Specifically, it’s important to consider mechanisms that help the clinical community – and patients above all – to gain access to medical innovation without having to overcome non-coverage barriers. This will be a key focus area for MDMA in 2020.


DAY 2

SESSION 2 of 2

Navigating CPT and RUC: Implications for Access

In this joint presentation with Susan Clark, Physician Payment Operations Manager, American Medical Association, Judy advised device manufacturers to think carefully before simply requesting a new CPT code, because that can lead to serious negative business consequences.

Planning and preparation sometimes require a multi-year effort to ensure that CPT criteria are met and that stakeholder and company goals are aligned. Judy indicated that new technology-driven procedures continue to be plagued by issues surrounding ambiguous utilization criteria. This makes securing a Category I CPT code particularly difficult.

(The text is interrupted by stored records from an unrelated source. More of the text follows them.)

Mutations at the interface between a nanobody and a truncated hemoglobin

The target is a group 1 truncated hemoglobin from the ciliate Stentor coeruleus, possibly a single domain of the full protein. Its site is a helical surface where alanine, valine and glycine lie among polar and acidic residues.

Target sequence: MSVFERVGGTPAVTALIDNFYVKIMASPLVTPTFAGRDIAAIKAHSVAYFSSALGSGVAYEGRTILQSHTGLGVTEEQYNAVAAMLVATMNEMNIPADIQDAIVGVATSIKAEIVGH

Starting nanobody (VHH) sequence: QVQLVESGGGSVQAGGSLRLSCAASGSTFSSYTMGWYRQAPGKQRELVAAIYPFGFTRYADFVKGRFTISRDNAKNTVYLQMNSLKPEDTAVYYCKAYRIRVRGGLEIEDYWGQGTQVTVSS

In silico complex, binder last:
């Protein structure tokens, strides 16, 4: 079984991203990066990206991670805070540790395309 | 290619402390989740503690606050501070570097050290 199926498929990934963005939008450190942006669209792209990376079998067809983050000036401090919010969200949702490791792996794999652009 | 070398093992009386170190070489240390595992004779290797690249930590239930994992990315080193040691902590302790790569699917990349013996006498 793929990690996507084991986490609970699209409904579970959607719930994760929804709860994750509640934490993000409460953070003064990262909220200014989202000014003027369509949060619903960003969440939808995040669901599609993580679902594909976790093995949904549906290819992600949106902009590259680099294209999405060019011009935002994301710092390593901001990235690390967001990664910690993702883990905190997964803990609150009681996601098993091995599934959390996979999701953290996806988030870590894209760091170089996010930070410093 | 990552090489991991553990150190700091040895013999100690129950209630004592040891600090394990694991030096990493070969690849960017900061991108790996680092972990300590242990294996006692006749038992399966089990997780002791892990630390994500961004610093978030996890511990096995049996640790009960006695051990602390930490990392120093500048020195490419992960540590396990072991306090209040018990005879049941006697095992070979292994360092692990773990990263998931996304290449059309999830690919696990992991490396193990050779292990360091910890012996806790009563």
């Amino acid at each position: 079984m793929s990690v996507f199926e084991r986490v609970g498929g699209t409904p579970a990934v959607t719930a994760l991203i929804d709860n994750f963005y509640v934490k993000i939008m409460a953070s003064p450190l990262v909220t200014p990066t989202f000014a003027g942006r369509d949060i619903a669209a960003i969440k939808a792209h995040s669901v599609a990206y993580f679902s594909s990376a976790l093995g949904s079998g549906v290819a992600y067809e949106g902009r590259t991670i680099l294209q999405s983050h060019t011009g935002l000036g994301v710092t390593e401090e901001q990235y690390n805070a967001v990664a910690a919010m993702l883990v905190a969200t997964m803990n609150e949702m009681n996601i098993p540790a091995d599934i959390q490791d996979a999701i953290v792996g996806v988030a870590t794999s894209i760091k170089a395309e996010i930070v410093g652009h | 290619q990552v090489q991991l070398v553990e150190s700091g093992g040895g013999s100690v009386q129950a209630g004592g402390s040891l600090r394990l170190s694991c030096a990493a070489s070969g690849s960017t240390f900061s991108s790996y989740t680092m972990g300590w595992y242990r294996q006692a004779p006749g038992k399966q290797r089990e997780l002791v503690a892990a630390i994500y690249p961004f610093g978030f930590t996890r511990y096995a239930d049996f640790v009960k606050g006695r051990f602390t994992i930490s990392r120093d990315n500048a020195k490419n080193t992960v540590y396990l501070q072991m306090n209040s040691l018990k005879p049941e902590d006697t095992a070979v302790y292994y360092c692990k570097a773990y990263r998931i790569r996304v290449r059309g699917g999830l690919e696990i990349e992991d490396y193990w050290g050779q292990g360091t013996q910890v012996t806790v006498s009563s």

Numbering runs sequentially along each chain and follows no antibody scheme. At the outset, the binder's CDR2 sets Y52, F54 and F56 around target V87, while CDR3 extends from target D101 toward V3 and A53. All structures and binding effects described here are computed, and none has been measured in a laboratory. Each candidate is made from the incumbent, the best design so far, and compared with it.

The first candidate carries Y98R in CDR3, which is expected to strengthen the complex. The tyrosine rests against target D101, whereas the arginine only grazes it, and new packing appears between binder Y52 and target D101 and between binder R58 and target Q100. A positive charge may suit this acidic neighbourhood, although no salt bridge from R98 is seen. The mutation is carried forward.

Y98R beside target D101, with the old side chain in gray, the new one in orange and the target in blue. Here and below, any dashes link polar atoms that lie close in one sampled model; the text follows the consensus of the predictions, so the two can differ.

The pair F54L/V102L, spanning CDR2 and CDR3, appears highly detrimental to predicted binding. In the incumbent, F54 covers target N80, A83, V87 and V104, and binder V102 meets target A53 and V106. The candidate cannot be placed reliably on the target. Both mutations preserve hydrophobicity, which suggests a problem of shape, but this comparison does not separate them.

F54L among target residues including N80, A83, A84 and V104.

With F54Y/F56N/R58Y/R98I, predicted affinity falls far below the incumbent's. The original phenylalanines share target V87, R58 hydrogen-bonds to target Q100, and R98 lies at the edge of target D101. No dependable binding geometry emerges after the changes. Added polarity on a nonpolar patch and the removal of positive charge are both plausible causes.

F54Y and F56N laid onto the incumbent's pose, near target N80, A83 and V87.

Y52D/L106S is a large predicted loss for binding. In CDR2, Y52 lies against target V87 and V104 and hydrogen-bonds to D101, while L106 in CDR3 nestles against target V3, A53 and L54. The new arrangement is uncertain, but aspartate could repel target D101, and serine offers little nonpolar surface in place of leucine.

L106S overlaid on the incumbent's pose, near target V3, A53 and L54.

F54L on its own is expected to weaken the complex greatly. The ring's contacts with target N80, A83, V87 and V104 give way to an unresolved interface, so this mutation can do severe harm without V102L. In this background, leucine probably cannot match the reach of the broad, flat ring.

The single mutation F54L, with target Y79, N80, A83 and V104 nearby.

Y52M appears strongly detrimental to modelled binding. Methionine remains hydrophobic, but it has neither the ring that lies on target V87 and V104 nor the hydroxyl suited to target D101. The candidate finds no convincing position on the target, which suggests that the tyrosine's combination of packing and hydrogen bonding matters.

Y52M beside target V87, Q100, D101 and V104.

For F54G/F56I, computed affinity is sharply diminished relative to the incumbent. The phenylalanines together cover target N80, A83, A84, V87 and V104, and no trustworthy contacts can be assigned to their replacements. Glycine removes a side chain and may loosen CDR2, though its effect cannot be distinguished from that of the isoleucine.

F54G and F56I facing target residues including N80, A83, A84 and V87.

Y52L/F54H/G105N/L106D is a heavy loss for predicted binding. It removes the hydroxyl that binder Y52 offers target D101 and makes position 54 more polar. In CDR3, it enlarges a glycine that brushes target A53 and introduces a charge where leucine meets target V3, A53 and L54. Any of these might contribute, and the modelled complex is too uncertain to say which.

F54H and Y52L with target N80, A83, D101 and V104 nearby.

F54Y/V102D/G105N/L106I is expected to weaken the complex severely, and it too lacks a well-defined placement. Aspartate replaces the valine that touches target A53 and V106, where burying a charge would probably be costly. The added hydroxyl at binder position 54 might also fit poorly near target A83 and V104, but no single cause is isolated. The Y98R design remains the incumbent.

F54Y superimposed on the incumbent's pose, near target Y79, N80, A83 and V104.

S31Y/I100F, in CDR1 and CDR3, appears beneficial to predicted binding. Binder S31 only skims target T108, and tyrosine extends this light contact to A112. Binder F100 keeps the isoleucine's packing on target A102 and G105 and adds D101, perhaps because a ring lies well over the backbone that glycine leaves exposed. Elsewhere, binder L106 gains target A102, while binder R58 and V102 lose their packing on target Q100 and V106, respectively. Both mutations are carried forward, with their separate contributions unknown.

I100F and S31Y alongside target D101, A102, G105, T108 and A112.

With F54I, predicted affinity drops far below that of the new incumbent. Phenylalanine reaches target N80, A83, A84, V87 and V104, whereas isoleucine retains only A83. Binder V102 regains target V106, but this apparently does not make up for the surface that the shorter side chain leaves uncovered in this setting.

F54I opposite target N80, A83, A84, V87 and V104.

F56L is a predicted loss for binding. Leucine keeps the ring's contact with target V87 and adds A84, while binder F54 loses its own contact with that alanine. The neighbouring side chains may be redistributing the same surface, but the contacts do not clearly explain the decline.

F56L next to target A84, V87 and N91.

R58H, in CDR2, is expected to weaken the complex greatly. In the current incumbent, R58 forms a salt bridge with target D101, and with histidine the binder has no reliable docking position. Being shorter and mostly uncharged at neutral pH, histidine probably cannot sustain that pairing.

It’s important for the CPT panel to have more visibility into the necessary data, as well as clarification from the CPT RUC representative about the kind of survey numbers needed to determine the value of a new code. Judy noted that if a medical society can assure that survey numbers are attainable, then utilization issues should not be a barrier for gaining a Category I CPT code.

Specifically, she recommended that organizations investigate Category I and Category III CPT code options, benefits and coverage risks, in conjunction with RUC code valuation and payment considerations. She also recommended considering MDMA goals for achieving greater transparency in the process and utilization criteria for Category I CPT coding.

TOP TAKEAWAY:  Choose CPT Code Strategy Wisely

Pursuing CPT coding in isolation can impede market access. This risk can be reduced by including coverage and payment considerations in the equation.

Our consultants believe that CPT strategy is critical and should be tailored, accordingly. This sets us apart from those who recommend the same code path for all technologies or procedures, because it minimizes long-term reimbursement problems that are difficult or impossible to reverse.

For best results, we suggest that medical innovators begin strategic reimbursement planning in the early stages of clinical and product development.